Wed, 9th Sep 2020 09:24

* Ryanair cuts traffic goal on COVID resurgence

* Move follows easyJet, Wizz Air cutbacks

* Well-funded low-cost carriers at advantage - analysts
(Adds detail, comments, background)

By Conor Humphries and Laurence Frost

DUBLIN/PARIS, Sept 9 (Reuters) - Ryanair slashed its
annual passenger target by another 10 million on Wednesday,
becoming the latest European airline to signal more capacity
cuts as resurgent COVID-19 infections and travel restrictions
dent recovery hopes.

"The winter of 2020 will be a write-off," Ryanair Group
Chief Executive Michael O'Leary predicted in an interview.
Europe's biggest low-cost carrier is preparing to close some
bases and shrink others, he told Reuters.

Airlines have blamed an uneven patchwork of travel
restrictions and quarantine rules across Europe for a stop-go
recovery that has proven tougher than many expected.

Ryanair's low-cost rival easyJet, already cutting
4,500 jobs and closing three UK bases, further reduced its
flying schedule for the current quarter on Tuesday.

And Wizz Air, which had touted an aggressive push
for market share and even a new London Gatwick base, last week
scaled down operations for the current quarter to 60% of
capacity from the previously expected 80%.

Overall, September short-haul schedules have been cut to 43%
of European capacity from 47.6% in August, Barclays analyst
Rishika Savjani said - and that only tells part of the story.

"We think demand is tracking below these levels, and
therefore we'd expect weaker load factors and weaker pricing for
the quarter," Savjani said in a Tuesday note, referring to a key
metric for the proportion of aircraft seats filled.

"Pricing is going to be aggressively down" in coming months,
the Ryanair boss said. O'Leary was among the first CEOs to warn
of a virus-induced price war in comments since borne out by a
recovering Chinese market, where some carriers now offer
all-you-can-fly deals.

Ryanair now expects to fly 50 million passengers in the
fiscal year to March, one-third of the previous year's number.
The goal was previously cut to 60 million in July from 80
million in May and could go lower still, O'Leary cautioned.

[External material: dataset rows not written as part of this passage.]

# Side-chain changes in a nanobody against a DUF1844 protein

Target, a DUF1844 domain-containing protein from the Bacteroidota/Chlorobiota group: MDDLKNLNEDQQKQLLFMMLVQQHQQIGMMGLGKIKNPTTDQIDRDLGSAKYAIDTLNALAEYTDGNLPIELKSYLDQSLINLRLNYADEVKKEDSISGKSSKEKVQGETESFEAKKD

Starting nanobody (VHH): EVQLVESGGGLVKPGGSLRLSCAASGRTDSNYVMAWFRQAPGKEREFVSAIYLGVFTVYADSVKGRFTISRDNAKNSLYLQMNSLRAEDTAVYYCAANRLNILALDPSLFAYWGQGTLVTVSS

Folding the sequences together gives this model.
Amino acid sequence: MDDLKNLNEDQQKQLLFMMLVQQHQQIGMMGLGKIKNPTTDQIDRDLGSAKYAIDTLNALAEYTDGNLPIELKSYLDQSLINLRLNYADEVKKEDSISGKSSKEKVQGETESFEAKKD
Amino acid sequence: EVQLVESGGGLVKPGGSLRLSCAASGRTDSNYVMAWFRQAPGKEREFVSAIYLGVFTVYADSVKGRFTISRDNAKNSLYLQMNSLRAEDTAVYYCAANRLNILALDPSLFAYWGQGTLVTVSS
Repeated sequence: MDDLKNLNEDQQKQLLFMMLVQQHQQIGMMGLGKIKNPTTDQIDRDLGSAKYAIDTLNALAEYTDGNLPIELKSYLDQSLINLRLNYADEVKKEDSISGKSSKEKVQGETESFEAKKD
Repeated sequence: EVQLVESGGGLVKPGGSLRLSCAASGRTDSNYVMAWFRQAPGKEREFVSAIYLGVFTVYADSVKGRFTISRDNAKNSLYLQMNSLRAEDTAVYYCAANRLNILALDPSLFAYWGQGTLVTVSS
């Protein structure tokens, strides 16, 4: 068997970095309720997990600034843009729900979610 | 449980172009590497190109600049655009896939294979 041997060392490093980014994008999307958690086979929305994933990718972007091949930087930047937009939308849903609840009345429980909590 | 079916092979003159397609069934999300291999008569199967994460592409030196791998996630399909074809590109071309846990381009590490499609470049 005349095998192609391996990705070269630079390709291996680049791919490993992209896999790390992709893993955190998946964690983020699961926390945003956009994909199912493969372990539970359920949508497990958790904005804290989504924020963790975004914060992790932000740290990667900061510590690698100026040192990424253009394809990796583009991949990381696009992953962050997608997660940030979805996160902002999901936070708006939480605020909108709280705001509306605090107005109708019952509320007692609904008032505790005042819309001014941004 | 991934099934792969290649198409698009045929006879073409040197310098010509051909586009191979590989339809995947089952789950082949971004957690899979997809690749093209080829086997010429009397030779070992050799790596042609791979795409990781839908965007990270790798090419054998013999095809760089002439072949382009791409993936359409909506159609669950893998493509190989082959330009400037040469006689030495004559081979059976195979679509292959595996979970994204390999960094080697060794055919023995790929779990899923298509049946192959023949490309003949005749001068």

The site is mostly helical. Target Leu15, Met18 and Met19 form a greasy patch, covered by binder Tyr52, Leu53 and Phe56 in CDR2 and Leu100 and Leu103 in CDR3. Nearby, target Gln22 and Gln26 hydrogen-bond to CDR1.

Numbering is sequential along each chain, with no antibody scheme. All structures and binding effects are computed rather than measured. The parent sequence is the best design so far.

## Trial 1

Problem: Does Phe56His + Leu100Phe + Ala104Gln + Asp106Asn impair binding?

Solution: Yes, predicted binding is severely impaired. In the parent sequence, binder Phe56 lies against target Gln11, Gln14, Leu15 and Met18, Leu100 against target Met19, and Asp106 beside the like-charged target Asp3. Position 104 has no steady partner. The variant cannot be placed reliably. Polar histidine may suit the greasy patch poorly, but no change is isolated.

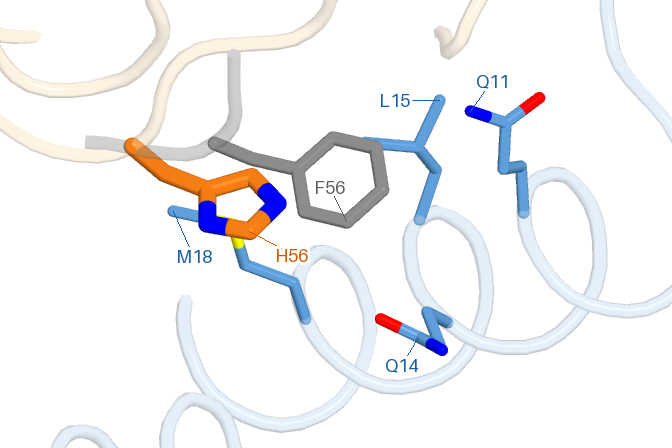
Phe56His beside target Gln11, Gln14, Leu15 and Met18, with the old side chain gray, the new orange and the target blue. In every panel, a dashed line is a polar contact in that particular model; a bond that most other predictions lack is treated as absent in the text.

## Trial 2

"We're probably looking at closing more bases and
withdrawing more capacity in those countries where you're
operating completely defective and non-scientific quarantines,"
he added - citing Britain, Ireland, Spain and Portugal.

Fourteen-day Western European infection rates that have
risen to 64.9 per 100,000 from 19.4 in late July are "not
reflected in share prices", with airline stocks up 14% over the
period, Goodbody analyst Mark Simpson warned.

Behind the cutback announcements, Ryanair and Wizz remain
relatively well positioned over traditional airlines with more
"exposure to high-risk long-haul markets", Simpson said.

Further setbacks may leave legacy carriers like Air
France-KLM and Lufthansa in need of yet more
funding on top of their multibillion-euro state-backed bailouts,
other analysts warn. Air France needs a strong recovery to avoid
the looming prospect of nationalisation.

O'Leary, who last week bolstered Ryanair's already strong
balance sheet with a 400 million-euro share issue, remains
confident the Irish no-frills carrier can come out on top.

"Our rivals have withdrawn huge amounts of capacity," he
said. "The competitive landscape if anything is getting easier."